CONTANTO QUE >> Carla Dias


Desviam-se da calçada de concreto estourado. Raízes de uma árvore cansada se rebelaram e modificaram o cenário do bairro. Trouxe para a rotina do lugar a feiura da beleza exposta. Transeuntes costumam confrontá-la, vociferando o incômodo da sua presença, defendendo a nobreza e a justiça da compreensão compartimentada: se ela morasse na outra calçada, eu gostaria mais dela.

Chega de folhas sujando as calçadas e ruas, de galhos atrevidos de se enroscar nas roupas e cabelos das pessoas. Estava mais do que na hora de descartar a dita, porque ela é dada a acolher barulhentos pássaros que pensam que o mundo é um palco imenso para seus cânticos histriônicos. Esses dispersores de sementes, sujadores de tetos de carros.  

O botequeiro convocou os amigos-clientes para discutir o melhor plano de aproveitamento do espaço que ela deixará ao ser condenada pelo crime de violentamente se estremecer até ferir calçada de concreto mais jovem que ela. Em cinco minutos, o empreendedor estava em posse de uma lista de quem gostaria de estrear a mesa substituta de robustas raízes de uma árvore cansada de provar a própria importância.

Uma senhora para e se apoia nela. Precisa recuperar o fôlego. O vento sopra de bater janelas. Os pássaros escandalizam e cantam mais alto do que as buzinas. O botequeiro estremece ao percebê-la agitada: e se ela cair em cima da gente? Que tragédia!

A senhora toca sua pele, casca de textura do curtido pelo sol e banhado pela chuva, que insiste em gerar beleza, ainda que os pregos de pendurar banners diversos ocupem muitos dos seus espaços, e os sacos de lixo – nem sempre biodegradáveis – durmam regularmente aos seus pés.

A senhora pergunta ao botequeiro quando é que vão tirar de vez esse estorvo do caminho. E se eu cair por causa dela? Eu sou uma senhora! O que farei se algo absurdo assim me acontecer?

Ela desliza a mão pelo tronco da árvore e cochicha que em breve ela sumirá dali, deixando espaço para as caminhadas que a mulher gosta de fazer, apesar da respiração prejudicada pelos três maços de cigarros que consumia no antigamente, e que, com muita dedicação, transformou em apenas dois no atualmente.

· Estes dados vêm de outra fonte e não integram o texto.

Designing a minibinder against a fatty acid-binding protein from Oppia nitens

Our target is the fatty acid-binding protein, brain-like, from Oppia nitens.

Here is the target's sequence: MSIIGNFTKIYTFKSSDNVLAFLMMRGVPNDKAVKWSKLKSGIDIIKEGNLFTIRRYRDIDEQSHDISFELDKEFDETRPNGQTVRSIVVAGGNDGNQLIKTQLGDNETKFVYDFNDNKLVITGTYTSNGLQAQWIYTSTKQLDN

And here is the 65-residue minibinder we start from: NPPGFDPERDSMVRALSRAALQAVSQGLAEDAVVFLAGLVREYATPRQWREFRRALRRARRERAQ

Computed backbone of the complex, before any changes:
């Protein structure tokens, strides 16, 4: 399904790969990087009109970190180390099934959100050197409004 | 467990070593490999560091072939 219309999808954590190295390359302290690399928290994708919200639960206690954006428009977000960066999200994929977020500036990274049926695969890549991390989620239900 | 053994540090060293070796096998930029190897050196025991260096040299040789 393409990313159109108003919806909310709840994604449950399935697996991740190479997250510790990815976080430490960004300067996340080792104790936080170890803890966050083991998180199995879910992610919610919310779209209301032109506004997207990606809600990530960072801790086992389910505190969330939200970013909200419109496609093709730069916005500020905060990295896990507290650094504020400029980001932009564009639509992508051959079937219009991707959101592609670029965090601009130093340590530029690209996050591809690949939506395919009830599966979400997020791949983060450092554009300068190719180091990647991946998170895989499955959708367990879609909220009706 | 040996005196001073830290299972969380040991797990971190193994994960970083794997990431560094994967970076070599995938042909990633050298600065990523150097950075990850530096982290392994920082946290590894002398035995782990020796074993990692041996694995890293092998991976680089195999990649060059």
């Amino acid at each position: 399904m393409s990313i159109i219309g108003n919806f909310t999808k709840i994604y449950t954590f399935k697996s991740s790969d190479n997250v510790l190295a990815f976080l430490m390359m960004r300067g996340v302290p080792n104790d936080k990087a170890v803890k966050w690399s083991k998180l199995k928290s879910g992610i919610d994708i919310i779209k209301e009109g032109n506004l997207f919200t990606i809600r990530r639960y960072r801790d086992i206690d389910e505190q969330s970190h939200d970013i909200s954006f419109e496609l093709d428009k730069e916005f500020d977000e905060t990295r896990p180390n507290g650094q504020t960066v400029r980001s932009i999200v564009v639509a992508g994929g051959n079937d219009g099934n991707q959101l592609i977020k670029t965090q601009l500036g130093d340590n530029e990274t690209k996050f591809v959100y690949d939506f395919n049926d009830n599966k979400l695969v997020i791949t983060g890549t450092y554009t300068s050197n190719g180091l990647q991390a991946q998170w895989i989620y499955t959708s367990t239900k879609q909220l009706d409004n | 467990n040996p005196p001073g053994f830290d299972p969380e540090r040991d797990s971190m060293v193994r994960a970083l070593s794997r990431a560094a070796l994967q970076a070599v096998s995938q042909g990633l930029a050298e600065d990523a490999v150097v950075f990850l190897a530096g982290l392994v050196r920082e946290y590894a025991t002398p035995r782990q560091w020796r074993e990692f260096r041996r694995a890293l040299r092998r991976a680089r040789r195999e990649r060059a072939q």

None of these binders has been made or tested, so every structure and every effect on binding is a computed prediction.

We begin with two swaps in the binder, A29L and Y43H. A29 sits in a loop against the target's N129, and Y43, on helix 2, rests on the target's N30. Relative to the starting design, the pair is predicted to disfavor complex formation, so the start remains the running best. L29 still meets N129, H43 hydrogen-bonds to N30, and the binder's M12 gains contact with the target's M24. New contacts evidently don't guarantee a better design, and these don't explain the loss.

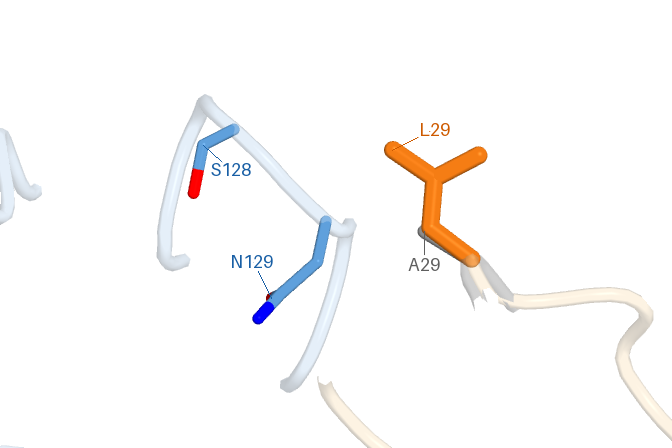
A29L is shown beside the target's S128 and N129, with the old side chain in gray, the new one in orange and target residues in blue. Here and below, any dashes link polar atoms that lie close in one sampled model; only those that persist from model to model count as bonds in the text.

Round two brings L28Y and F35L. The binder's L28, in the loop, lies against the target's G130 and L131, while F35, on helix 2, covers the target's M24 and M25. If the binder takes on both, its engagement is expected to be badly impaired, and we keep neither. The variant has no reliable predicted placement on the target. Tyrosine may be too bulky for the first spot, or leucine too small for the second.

Contanto que não fique no caminho.

Contanto que as folhas não sujem as calçadas, suas flores não se espalhem pelas ruas e entupam bueiros já incapazes de dar conta das garrafas PET que engolem todos os dias.

Árvores são apenas árvores. Podem ficar ali, naquele lugar de embelezar cenário, contanto que não atrapalhem ou deem trabalho. Que não se atrevam a violentar o concreto das calçadas pelo desejo de se expor: raízes. Pessoas são apenas pessoas. Muitas vivem naquele lugar debaixo de outro lugar, misturadas ao lixo e ao desamparo. Lá podem permanecer, contanto que não atrapalhem a realidade dos indiferentes. Contanto que não esfreguem na cara dos que escolheram ignorar sua existência, que nas mesmas ruas onde moram eles urinam, amam-se, atacam-se, protegem-se, desesperam-se, reinventam-se.

Comentários

Albir disse…
A cegueira voluntária torna invisíveis os indesejáveis.
Nunca esqueci uma frase, que já não sei de quem é: "Abraçado à última árvore, sucumbirá o último homem."
Carla Dias disse…
Que frase, Albir.
É isso... torna invisíveis os indesejáveis.
Paulo Barguil disse…
A árvore e suas raízes nos convidam, Carla, a refletir sobre os nossos incômodos e as sugestões para extirpá-los do nosso convívio, comprometido pela nossa indiferença e ganância, mal disfarçada por discursos igualitários.